糖尿病の犬の飼い主は糖尿病になりやすく、その逆の関連もあり 一方、猫では関連なし
ペットの糖尿病も今では珍しいことではない。しかし、自分が飼っている犬が糖尿病だとしたら、犬の健康を心配するだけでなく、あなた自身の健康も気を付けたほうがよいかもしれない。
飼い犬が糖尿病の場合、その飼い主が糖尿病になるリスクが高いというデータが、英国医師会雑誌「BMJ」に発表された。飼い主が糖尿病の場合には、その飼い犬が糖尿病になるリスクも高いという。一方、このような関係は、猫とその飼い主の間ではみられないとのことだ。
スウェーデンの獣医保険データを解析
健康のために身体活動を増やす目的で犬を飼い、散歩をしている人も少なくない。保健指導において、そのように提案することもあるだろう。
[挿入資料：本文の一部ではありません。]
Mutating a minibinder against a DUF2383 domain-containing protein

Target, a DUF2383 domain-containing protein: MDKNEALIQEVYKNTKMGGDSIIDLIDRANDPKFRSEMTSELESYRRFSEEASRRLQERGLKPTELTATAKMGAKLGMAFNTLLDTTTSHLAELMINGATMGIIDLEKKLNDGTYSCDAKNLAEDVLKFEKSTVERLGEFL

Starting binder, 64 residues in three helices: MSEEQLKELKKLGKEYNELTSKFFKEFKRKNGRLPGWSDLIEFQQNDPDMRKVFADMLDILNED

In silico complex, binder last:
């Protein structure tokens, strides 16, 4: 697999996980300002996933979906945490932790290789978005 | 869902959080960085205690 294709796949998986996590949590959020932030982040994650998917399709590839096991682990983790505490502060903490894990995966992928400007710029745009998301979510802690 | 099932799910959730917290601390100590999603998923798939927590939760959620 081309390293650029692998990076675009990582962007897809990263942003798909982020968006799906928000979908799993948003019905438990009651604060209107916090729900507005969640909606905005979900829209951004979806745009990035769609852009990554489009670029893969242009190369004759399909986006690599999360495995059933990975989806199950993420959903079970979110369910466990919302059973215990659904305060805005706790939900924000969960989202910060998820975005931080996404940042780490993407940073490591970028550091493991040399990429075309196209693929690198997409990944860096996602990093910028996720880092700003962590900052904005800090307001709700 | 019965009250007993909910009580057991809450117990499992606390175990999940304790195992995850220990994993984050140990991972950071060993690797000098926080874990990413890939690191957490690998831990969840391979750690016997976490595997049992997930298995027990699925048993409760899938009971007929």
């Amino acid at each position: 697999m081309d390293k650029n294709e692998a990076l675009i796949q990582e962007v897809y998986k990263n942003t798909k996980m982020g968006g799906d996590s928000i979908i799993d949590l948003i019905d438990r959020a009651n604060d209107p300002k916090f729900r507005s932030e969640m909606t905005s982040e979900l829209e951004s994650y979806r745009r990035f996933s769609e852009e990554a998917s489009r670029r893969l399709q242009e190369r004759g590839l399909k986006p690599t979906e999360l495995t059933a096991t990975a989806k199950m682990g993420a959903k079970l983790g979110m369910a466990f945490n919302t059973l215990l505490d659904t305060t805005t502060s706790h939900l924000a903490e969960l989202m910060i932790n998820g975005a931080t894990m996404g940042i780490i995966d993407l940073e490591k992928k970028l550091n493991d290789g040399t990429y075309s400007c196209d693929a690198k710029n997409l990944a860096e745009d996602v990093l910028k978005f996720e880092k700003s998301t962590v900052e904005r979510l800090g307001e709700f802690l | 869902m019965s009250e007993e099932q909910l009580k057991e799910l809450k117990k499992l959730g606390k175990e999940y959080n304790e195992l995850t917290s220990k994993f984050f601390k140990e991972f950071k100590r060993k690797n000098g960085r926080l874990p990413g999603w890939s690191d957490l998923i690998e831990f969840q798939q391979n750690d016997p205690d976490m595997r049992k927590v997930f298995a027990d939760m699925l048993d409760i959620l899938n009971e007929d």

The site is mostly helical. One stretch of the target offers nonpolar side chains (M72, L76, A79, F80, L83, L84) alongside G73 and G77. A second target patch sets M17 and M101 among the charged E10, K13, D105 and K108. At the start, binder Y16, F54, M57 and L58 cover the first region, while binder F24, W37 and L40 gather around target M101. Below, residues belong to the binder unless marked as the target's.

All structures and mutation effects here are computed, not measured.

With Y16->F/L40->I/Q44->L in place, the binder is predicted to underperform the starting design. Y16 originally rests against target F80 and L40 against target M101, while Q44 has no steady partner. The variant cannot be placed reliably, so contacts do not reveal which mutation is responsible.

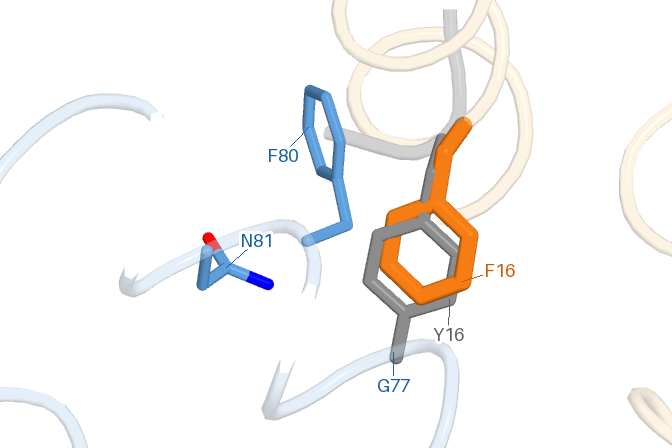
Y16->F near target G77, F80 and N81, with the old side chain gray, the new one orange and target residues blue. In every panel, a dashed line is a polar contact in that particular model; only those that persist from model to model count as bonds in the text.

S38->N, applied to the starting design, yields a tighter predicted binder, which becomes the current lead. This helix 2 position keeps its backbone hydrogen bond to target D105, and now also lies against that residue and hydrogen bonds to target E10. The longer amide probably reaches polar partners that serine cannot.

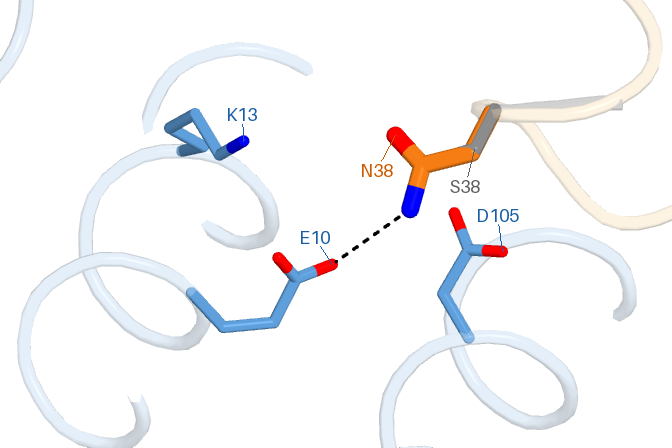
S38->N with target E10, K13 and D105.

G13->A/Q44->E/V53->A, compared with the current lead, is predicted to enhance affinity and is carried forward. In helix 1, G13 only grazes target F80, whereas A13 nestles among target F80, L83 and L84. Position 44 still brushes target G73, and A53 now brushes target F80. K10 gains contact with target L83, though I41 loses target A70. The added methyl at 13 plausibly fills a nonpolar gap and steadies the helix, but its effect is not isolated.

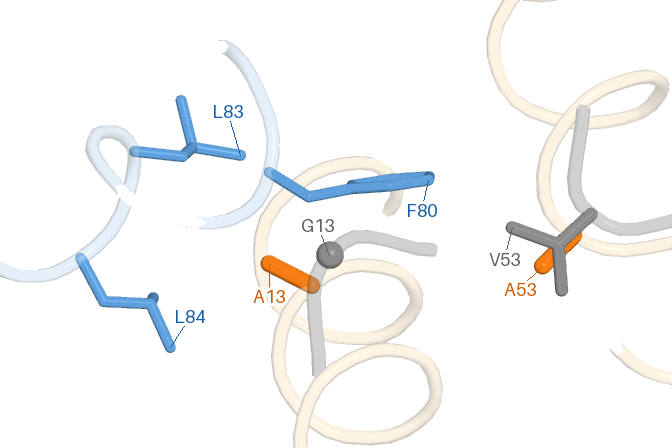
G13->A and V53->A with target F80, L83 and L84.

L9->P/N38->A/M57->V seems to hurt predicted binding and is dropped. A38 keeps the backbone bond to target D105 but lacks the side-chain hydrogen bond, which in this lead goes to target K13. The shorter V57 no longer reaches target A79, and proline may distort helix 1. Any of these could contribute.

実際に、犬を飼うことで飼い主の肥満が抑制され、かつ飼い犬も肥満になりにくくなることを示したデータが既に報告されている。では、肥満の次に起こりがちな糖尿病はどうだろうか、という疑問がこの研究の出発点だ。
この研究では、スウェーデンの獣医保険のデータベースからペットの糖尿病発症を把握した。2004~2006年に、20万8,980件の飼い犬と飼い主のペアと、12万3,566件の飼い猫と飼い主のペアが登録されていた。飼い主の糖尿病発症は、同国の患者登録制度のデータから把握した。
ヒトの糖尿病罹患率は1,000人年あたり7~8、犬は同1.3、猫は同2.2
犬の飼い主の年齢は中央値57歳(四分位範囲51~63歳)、女性50.8%、猫の飼い主の年齢は中央値55歳(四分位範囲50~61歳)、女性56.6%。犬は中央値5.4歳(2.7~8.6歳)、メスが51.0%、猫は中央値5.6歳(3.0~9.0歳)、メスが46.4%。
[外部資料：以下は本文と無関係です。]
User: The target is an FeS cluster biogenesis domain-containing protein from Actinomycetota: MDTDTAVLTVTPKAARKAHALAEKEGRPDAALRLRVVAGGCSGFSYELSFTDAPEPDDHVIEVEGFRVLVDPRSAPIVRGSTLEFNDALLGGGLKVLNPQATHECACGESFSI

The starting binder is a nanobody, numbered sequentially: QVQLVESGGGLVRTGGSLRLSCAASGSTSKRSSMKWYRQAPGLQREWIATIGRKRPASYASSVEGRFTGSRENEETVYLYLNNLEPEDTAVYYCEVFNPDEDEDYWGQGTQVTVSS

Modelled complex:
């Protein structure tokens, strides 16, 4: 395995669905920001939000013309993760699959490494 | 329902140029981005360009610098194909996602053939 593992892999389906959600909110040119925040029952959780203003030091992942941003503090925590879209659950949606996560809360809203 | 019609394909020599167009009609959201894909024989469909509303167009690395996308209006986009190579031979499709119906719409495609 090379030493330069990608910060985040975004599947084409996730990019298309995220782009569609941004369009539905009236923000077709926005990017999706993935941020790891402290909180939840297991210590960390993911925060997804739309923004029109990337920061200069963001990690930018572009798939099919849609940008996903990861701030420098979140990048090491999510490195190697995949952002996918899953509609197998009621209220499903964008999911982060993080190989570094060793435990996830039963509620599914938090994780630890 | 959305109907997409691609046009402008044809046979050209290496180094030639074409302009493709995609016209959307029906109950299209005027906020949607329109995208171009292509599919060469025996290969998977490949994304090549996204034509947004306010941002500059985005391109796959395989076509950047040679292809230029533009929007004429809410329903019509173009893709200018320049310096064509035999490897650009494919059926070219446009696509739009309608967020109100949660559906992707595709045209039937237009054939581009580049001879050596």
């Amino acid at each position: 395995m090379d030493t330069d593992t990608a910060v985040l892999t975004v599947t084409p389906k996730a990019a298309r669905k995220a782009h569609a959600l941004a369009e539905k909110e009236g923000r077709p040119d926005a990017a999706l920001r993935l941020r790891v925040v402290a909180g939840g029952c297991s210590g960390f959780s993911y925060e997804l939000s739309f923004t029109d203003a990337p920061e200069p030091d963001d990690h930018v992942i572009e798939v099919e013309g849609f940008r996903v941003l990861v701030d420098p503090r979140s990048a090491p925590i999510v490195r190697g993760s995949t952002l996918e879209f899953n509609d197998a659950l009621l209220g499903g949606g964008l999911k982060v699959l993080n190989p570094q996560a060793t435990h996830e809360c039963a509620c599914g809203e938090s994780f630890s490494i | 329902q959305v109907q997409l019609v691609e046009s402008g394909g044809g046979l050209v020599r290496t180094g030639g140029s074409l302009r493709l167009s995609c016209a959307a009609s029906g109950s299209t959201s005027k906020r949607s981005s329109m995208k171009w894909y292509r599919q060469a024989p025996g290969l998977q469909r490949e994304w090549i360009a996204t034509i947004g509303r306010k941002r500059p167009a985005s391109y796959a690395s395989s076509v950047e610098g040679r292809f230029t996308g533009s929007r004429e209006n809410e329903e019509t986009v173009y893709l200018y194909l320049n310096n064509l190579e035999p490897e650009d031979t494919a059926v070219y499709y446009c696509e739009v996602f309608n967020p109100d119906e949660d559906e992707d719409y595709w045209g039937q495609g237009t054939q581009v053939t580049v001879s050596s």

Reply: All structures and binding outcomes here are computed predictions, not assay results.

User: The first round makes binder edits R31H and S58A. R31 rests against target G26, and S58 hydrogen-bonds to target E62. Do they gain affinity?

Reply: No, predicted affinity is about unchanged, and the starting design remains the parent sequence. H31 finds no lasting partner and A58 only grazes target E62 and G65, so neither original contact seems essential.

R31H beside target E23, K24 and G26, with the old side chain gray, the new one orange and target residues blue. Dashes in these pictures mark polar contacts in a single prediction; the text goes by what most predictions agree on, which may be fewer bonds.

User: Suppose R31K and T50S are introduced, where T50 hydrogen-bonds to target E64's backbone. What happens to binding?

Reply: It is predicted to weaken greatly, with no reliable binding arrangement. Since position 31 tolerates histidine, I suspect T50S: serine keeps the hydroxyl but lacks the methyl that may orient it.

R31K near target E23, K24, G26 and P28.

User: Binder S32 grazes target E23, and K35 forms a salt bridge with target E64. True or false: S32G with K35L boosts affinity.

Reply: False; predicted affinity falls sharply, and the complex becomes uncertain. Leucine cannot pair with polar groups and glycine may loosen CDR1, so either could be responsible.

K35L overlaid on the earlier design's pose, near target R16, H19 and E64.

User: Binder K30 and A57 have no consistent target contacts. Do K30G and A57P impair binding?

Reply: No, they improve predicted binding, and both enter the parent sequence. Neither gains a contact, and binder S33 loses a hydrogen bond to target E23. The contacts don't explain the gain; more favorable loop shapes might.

2007~2012年まで追跡したところ、犬の飼い主の2型糖尿病罹患率は、1,000人年あたり7.7で、猫の飼い主では7.9だった。一方、ペットの1,000匹あたりの糖尿病罹患率は、犬が1.3、猫は2.2だった。
犬のペットとその飼い主について、双方が糖尿病でないペアが94.6%を占め、飼い主が糖尿病で犬は糖尿病でないペアが5.0%、犬のみが糖尿病のペアが0.4%だった。猫のペットとその飼い主については、双方が糖尿病でないペアが95.0%を占め、飼い主が糖尿病で猫は糖尿病でないペアが4.5%、猫のみが糖尿病のペアが0.4%だった。
犬と人は関連があり、猫と人は関連がない
それでは結果をみてみよう。つまり、飼い主またはペットが糖尿病の場合に、それぞれが糖尿病でない場合に比べて糖尿病発症リスクがどの程度高くなるのかということだ。
飼い犬が糖尿病だと飼い主が糖尿病になりやすい
まず、犬との関係をみてみる。
糖尿病のない犬の飼い主と比較すると、糖尿病のある犬の飼い主の糖尿病発症の粗ハザード比(HR)は1.38(95%CI:1.10~1.74)だった。糖尿病発症に影響を及ぼし得る因子(飼い主の年齢、性別、出生地、居住地域、人口密度、教育歴、婚姻状況、可処分所得、および犬の性別、年齢、犬種など)で調整すると、HR1.32(95%CI:1.04~1.68)と関連はやや弱くなったものの引き続き有意であり、飼い犬が糖尿病である場合には飼い主も糖尿病になりやすいことが明らかになった。
飼い主が糖尿病だと飼い犬が糖尿病になりやすい傾向
反対の関係はどうだろうか。つまり、飼い主が糖尿病だと飼い犬も糖尿病になりやすいのだろうか。統計解析の結果は、粗HR1.28(95%CI:1.01~1.63)であり、その傾向が認められた。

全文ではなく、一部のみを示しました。